ABOUT THIS TASK: Using the data below, copy out all lines with the word "Problem".

RECORD EXCERPTS:
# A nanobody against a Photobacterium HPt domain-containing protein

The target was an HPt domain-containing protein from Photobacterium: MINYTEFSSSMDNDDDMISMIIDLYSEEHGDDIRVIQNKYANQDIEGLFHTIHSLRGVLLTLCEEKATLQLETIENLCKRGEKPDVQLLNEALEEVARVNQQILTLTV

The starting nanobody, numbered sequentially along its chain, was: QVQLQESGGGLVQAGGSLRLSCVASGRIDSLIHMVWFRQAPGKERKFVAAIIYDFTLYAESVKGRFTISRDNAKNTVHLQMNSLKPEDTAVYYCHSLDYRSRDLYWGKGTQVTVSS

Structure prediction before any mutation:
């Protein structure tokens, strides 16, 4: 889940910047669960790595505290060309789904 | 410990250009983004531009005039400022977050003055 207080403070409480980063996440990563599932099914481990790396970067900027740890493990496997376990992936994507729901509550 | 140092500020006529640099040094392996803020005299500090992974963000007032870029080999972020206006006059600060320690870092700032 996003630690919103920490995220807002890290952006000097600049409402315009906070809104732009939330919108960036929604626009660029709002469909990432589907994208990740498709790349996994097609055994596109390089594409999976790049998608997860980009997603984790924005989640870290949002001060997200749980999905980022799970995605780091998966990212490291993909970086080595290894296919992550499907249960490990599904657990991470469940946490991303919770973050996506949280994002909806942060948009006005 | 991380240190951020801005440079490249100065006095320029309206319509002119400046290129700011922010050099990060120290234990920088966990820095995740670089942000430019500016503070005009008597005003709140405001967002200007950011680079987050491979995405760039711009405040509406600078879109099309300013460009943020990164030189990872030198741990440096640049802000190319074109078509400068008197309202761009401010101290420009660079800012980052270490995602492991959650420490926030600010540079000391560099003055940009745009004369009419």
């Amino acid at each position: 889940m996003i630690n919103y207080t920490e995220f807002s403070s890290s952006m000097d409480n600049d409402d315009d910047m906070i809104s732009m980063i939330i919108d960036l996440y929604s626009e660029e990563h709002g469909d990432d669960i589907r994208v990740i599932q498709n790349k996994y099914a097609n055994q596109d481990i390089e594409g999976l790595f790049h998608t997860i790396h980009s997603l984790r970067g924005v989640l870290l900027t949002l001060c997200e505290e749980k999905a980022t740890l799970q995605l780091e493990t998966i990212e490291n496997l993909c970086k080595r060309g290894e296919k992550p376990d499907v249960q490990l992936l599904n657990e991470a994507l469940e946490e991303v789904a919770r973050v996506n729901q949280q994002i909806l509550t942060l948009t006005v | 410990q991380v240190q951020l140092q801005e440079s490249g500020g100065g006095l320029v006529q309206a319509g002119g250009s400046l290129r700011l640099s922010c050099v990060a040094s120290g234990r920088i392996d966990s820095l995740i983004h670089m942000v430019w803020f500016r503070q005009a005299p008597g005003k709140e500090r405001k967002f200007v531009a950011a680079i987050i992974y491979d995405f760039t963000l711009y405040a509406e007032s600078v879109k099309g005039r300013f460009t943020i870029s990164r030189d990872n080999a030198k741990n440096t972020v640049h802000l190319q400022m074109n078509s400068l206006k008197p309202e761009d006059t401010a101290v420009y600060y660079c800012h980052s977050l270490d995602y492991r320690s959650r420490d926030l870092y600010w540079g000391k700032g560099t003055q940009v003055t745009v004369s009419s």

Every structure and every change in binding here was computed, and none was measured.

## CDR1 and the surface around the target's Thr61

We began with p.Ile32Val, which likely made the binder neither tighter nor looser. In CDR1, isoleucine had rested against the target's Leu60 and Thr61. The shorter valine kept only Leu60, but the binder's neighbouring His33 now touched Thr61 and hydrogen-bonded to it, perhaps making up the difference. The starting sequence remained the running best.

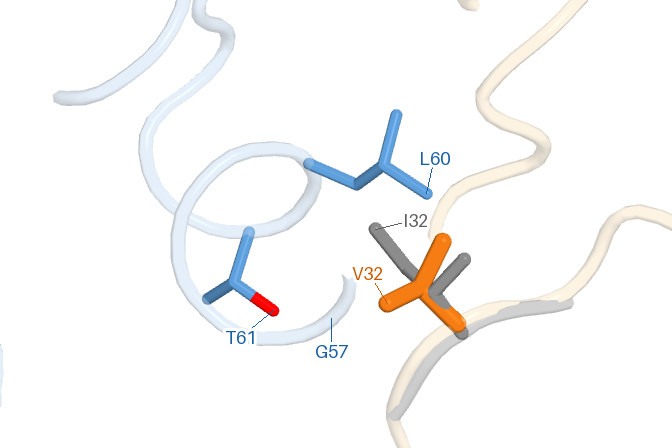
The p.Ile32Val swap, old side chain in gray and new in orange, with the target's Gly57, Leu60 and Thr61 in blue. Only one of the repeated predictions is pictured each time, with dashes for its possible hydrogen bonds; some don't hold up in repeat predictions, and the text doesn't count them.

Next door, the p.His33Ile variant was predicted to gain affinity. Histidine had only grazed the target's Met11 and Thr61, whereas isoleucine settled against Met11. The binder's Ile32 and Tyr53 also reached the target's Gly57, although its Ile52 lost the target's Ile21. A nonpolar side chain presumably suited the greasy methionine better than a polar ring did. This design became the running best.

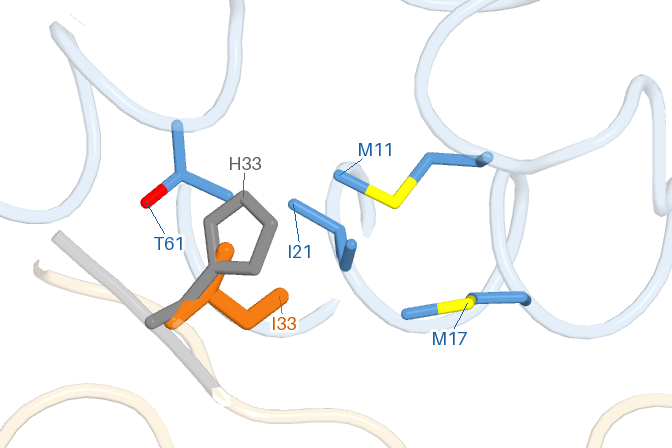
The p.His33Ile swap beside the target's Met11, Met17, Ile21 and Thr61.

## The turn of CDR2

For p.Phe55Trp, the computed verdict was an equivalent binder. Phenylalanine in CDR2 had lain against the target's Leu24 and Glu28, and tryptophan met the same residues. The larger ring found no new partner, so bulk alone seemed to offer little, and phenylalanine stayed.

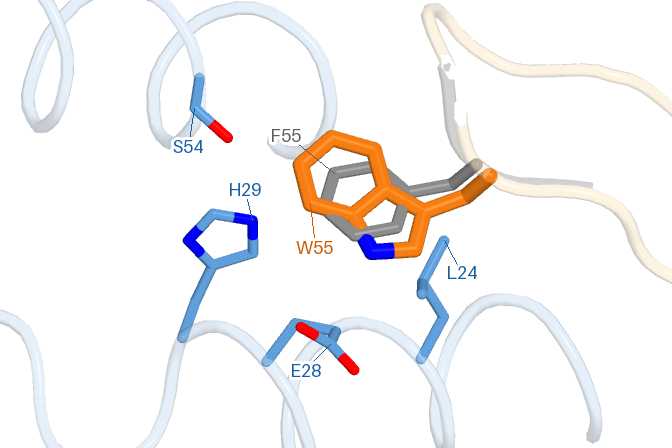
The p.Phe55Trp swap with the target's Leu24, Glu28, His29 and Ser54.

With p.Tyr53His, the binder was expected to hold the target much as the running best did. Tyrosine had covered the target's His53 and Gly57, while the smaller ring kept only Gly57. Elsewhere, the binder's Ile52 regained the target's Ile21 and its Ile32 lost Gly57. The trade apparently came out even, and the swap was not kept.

--

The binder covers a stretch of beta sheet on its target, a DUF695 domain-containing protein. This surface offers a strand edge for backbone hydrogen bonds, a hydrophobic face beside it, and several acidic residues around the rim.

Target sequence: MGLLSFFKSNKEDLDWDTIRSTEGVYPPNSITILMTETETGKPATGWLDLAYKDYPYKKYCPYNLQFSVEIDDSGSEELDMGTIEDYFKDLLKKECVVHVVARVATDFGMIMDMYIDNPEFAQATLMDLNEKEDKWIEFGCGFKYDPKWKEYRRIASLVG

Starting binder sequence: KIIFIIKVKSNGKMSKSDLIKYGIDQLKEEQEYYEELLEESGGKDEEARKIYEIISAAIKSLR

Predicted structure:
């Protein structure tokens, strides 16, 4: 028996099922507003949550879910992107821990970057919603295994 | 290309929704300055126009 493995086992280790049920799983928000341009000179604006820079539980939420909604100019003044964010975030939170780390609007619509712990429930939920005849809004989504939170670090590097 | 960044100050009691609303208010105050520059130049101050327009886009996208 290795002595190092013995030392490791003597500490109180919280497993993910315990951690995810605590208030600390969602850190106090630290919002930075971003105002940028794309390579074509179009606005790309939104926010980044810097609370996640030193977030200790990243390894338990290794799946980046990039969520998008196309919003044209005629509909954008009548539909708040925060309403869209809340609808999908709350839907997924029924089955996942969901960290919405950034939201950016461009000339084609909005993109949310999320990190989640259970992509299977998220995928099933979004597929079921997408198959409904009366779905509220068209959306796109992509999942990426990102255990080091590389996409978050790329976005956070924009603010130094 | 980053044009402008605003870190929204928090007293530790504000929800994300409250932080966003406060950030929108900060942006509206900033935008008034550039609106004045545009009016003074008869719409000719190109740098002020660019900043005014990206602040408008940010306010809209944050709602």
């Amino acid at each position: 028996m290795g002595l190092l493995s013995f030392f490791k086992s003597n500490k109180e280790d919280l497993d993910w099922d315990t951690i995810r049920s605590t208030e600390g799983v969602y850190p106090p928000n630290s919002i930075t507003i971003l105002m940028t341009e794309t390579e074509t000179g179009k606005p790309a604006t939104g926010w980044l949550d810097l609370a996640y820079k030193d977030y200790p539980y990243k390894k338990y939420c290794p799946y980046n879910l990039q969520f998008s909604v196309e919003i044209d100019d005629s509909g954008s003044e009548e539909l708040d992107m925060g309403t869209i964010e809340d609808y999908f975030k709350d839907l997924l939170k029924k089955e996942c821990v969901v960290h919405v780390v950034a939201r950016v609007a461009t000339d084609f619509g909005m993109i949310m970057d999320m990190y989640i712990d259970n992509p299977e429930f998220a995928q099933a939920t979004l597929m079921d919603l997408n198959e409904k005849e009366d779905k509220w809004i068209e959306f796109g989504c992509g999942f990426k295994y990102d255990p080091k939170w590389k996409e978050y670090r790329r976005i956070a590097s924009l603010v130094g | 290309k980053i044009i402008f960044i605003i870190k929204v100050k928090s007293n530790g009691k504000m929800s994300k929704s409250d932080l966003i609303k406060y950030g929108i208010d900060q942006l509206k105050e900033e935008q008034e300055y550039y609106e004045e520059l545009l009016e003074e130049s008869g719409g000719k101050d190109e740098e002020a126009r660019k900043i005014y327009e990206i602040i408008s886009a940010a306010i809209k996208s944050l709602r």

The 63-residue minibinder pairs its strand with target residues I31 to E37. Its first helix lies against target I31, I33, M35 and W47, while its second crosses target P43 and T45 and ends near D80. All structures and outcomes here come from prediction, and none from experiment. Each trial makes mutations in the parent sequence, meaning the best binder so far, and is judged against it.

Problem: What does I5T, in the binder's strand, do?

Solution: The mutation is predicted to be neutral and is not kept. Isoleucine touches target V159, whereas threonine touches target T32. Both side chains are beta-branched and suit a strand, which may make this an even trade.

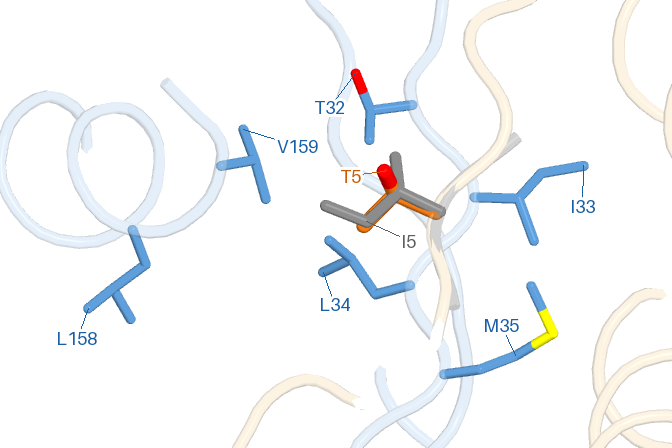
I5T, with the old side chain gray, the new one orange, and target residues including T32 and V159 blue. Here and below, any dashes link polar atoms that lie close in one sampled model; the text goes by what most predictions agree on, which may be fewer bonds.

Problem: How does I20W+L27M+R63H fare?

SOLVED EXERCISE:
Problem: What does I5T, in the binder's strand, do?
Problem: How does I20W+L27M+R63H fare?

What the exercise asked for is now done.